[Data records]
BEGIN

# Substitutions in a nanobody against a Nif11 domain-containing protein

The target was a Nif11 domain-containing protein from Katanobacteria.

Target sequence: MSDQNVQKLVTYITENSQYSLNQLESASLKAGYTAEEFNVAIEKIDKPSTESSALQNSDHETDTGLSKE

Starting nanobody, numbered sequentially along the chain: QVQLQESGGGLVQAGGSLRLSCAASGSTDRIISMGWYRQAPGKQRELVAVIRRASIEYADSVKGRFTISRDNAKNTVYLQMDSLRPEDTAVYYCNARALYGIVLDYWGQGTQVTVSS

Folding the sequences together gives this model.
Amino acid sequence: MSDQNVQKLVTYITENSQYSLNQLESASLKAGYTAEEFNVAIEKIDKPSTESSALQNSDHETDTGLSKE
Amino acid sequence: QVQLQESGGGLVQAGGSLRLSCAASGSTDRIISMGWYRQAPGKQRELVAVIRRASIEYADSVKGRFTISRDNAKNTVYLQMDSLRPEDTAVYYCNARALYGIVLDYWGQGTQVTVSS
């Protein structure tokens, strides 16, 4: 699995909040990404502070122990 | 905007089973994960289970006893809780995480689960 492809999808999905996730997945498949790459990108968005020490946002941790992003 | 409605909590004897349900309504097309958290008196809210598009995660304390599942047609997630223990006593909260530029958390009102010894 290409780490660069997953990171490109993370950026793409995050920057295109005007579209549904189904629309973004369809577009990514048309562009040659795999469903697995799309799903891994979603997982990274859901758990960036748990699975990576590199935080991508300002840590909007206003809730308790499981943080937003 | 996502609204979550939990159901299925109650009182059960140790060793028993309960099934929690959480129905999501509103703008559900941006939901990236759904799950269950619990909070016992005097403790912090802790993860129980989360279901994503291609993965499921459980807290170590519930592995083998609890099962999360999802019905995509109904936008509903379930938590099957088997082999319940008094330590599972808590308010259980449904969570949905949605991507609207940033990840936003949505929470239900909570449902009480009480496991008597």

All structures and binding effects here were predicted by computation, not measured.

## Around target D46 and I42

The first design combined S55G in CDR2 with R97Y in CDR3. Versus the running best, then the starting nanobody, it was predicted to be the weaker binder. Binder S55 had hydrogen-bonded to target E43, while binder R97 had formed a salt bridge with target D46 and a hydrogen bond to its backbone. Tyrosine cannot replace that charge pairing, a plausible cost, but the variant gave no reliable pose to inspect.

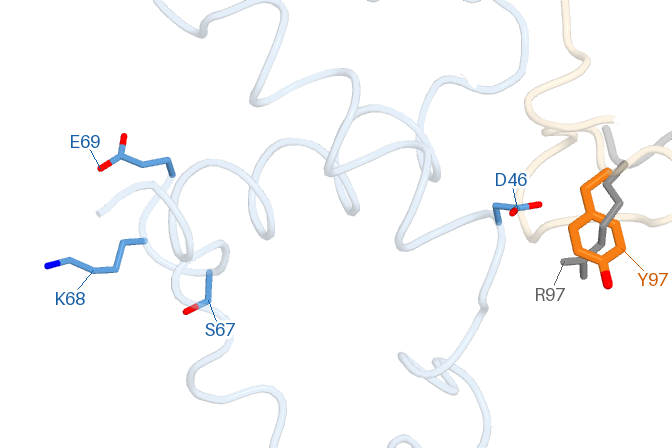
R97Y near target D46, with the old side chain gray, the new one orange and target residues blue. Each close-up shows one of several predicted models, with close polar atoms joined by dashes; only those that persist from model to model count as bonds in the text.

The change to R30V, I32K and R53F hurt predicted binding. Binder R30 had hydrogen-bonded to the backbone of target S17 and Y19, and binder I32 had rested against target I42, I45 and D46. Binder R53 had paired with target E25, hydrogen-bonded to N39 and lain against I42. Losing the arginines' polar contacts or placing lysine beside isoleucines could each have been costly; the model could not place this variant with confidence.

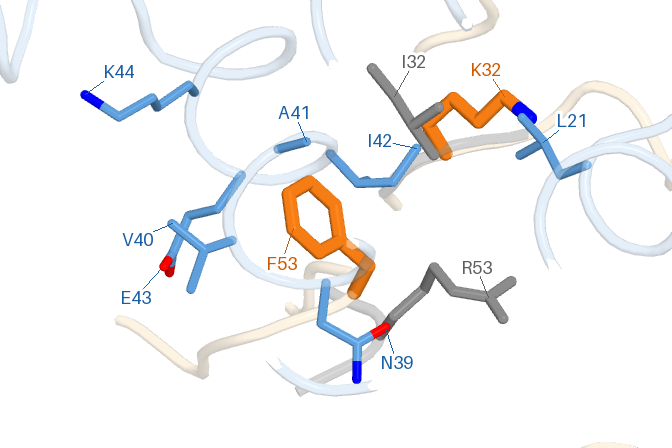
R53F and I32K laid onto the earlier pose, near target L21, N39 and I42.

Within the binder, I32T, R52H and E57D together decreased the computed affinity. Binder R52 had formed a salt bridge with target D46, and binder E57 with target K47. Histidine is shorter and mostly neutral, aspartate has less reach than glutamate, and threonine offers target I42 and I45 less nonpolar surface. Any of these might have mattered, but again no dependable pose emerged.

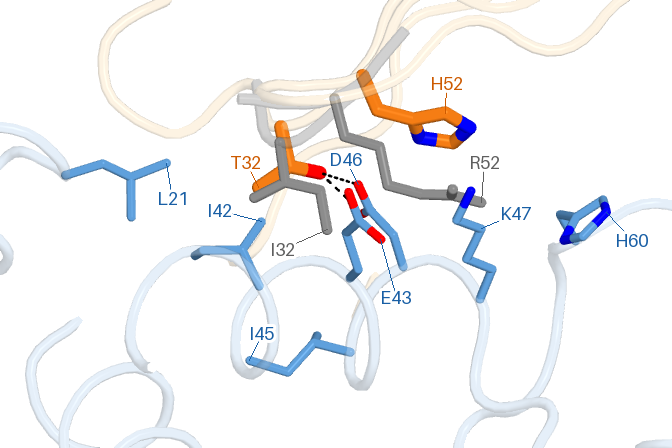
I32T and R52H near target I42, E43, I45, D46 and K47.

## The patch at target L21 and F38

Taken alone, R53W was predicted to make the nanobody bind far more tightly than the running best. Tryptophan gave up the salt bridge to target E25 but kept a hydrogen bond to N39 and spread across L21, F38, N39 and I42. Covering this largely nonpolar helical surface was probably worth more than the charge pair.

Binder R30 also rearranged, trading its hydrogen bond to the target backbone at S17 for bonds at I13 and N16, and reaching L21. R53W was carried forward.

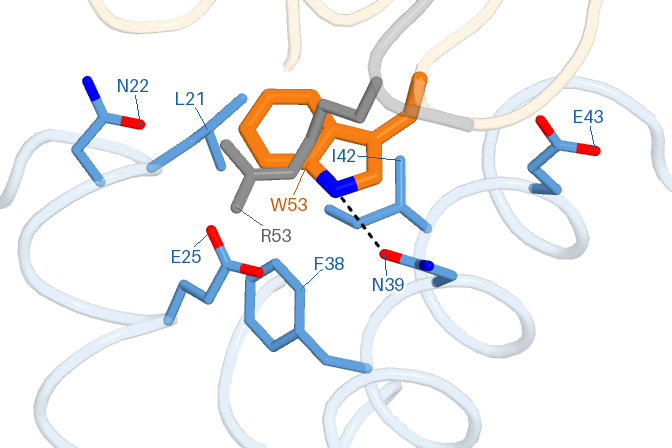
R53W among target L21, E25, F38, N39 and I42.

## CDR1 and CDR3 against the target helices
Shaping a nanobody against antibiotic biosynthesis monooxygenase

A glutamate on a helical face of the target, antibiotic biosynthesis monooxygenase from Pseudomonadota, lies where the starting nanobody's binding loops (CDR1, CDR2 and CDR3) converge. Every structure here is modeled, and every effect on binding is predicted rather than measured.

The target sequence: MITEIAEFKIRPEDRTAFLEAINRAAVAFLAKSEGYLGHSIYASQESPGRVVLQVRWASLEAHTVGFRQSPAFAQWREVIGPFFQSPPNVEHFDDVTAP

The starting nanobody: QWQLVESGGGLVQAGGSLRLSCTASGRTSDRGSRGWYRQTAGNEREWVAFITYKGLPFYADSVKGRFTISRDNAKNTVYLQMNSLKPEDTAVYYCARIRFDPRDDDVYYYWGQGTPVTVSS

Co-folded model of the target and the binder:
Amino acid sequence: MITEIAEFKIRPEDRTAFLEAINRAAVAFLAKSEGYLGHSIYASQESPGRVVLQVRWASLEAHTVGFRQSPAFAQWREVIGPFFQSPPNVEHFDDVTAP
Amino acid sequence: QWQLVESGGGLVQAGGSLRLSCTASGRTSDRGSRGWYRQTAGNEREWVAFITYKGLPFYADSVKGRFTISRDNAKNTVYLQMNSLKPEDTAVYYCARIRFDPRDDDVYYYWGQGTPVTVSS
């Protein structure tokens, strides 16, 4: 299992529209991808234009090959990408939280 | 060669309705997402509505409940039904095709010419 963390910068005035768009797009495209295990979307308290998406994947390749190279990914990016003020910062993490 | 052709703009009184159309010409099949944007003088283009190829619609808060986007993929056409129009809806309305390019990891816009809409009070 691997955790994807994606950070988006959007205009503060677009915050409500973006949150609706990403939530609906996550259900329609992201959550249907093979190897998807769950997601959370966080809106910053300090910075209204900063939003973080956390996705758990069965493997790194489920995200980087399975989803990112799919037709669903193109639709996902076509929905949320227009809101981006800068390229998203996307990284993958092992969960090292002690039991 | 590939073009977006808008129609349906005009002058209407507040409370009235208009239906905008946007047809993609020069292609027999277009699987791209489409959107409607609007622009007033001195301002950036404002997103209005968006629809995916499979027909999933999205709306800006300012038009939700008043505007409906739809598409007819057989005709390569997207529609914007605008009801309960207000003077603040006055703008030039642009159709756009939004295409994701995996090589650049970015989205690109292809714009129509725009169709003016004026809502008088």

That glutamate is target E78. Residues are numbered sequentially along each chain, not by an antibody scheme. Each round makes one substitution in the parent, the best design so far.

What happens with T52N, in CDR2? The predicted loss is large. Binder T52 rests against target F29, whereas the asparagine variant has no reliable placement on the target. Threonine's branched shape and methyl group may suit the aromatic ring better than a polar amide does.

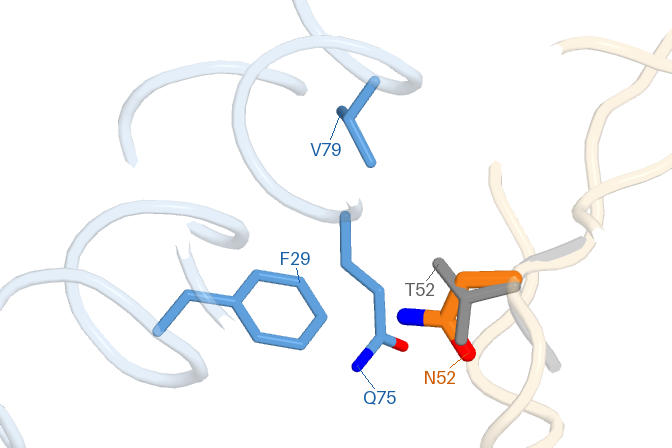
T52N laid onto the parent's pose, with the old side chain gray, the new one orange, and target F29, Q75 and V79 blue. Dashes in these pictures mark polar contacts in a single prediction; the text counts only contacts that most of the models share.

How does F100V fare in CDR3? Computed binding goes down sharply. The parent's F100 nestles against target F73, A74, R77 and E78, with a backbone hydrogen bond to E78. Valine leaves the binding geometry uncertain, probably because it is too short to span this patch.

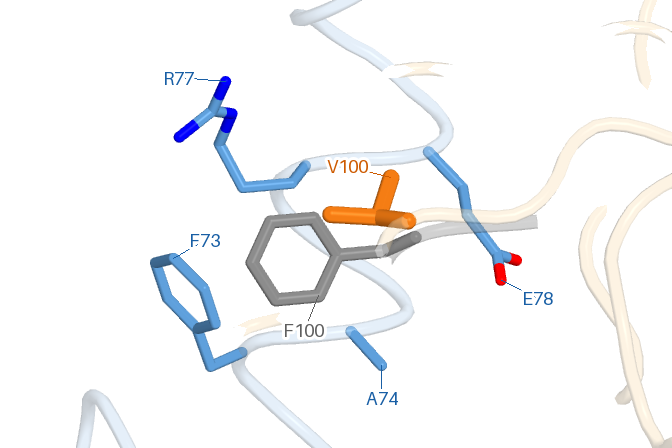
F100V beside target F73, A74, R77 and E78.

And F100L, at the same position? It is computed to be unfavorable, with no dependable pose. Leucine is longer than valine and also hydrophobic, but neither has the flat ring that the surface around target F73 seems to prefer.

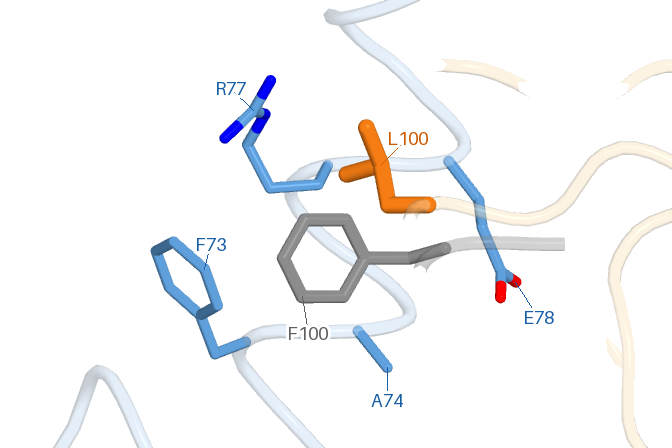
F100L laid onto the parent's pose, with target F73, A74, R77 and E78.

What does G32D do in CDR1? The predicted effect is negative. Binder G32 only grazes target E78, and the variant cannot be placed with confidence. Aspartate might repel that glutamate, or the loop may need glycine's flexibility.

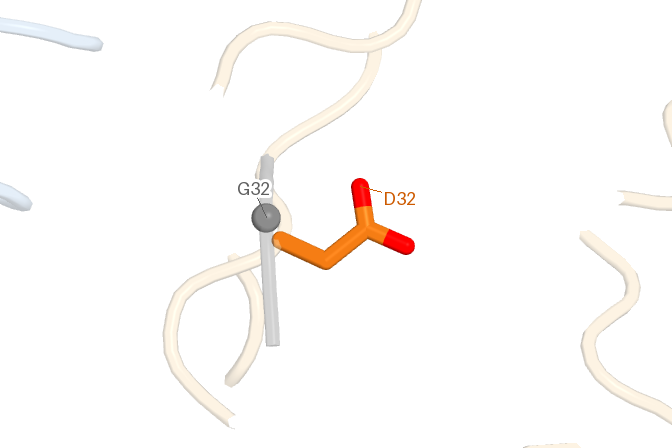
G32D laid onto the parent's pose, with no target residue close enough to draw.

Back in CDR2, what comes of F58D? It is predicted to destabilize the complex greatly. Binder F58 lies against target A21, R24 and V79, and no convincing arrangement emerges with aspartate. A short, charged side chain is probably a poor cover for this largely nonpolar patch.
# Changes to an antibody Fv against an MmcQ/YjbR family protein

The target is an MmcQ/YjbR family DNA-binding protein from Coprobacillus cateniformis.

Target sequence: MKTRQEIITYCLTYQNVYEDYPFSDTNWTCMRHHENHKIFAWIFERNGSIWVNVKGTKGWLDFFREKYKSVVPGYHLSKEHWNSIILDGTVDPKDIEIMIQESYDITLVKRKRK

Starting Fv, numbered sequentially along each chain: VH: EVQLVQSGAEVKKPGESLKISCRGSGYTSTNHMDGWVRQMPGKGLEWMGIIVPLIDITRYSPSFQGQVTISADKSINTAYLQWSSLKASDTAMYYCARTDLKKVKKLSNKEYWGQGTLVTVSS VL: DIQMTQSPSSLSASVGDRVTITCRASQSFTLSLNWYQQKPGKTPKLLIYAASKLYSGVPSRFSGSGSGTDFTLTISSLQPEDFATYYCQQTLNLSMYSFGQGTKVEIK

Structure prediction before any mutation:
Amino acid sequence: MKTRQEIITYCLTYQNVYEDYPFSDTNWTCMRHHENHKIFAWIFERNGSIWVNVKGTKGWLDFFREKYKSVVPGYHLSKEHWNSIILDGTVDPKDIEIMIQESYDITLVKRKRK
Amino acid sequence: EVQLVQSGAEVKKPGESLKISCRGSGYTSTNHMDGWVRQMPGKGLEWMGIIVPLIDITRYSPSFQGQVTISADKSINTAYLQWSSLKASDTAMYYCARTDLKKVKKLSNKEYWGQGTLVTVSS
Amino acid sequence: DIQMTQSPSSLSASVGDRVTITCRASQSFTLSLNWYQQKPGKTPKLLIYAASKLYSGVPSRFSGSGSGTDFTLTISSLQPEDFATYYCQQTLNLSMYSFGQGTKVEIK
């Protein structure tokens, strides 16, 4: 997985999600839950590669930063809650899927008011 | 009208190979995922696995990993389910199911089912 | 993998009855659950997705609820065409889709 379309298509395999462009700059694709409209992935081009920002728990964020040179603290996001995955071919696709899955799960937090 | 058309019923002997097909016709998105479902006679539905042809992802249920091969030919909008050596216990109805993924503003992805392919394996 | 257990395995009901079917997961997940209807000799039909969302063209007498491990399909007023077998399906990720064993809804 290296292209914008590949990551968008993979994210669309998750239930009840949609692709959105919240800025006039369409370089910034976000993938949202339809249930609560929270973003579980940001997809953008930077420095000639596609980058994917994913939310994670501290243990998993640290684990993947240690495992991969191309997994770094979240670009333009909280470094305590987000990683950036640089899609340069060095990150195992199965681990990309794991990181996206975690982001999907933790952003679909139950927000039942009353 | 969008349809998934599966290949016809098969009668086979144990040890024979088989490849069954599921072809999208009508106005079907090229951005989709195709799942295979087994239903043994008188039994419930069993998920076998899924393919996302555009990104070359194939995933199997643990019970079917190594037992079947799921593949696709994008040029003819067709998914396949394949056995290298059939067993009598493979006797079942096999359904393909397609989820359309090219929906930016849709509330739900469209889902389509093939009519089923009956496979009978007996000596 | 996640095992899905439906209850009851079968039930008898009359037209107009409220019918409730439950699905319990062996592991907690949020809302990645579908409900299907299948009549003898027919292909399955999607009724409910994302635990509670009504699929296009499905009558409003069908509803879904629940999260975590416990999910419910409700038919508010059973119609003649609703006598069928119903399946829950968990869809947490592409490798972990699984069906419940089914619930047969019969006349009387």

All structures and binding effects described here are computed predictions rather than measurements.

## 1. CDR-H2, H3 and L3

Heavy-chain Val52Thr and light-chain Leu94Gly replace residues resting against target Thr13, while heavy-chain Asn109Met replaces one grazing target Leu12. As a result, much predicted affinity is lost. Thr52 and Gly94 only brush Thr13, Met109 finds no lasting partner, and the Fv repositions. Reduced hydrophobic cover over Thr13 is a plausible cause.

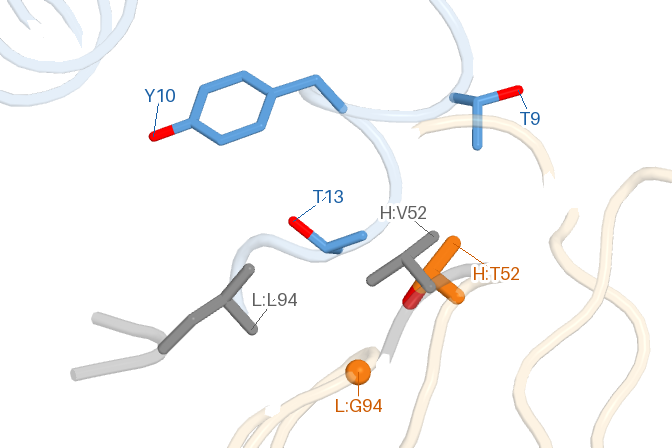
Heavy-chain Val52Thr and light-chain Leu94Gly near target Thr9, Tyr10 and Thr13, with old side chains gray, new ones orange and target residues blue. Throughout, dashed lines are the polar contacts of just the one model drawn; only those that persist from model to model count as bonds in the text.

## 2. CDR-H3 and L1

END

The required output is the entries from their opening line through the line holding "Starting nanobody, numbered", repeated exactly, with both end lines kept.

# Substitutions in a nanobody against a Nif11 domain-containing protein

The target was a Nif11 domain-containing protein from Katanobacteria.

Target sequence: MSDQNVQKLVTYITENSQYSLNQLESASLKAGYTAEEFNVAIEKIDKPSTESSALQNSDHETDTGLSKE

Starting nanobody, numbered sequentially along the chain: QVQLQESGGGLVQAGGSLRLSCAASGSTDRIISMGWYRQAPGKQRELVAVIRRASIEYADSVKGRFTISRDNAKNTVYLQMDSLRPEDTAVYYCNARALYGIVLDYWGQGTQVTVSS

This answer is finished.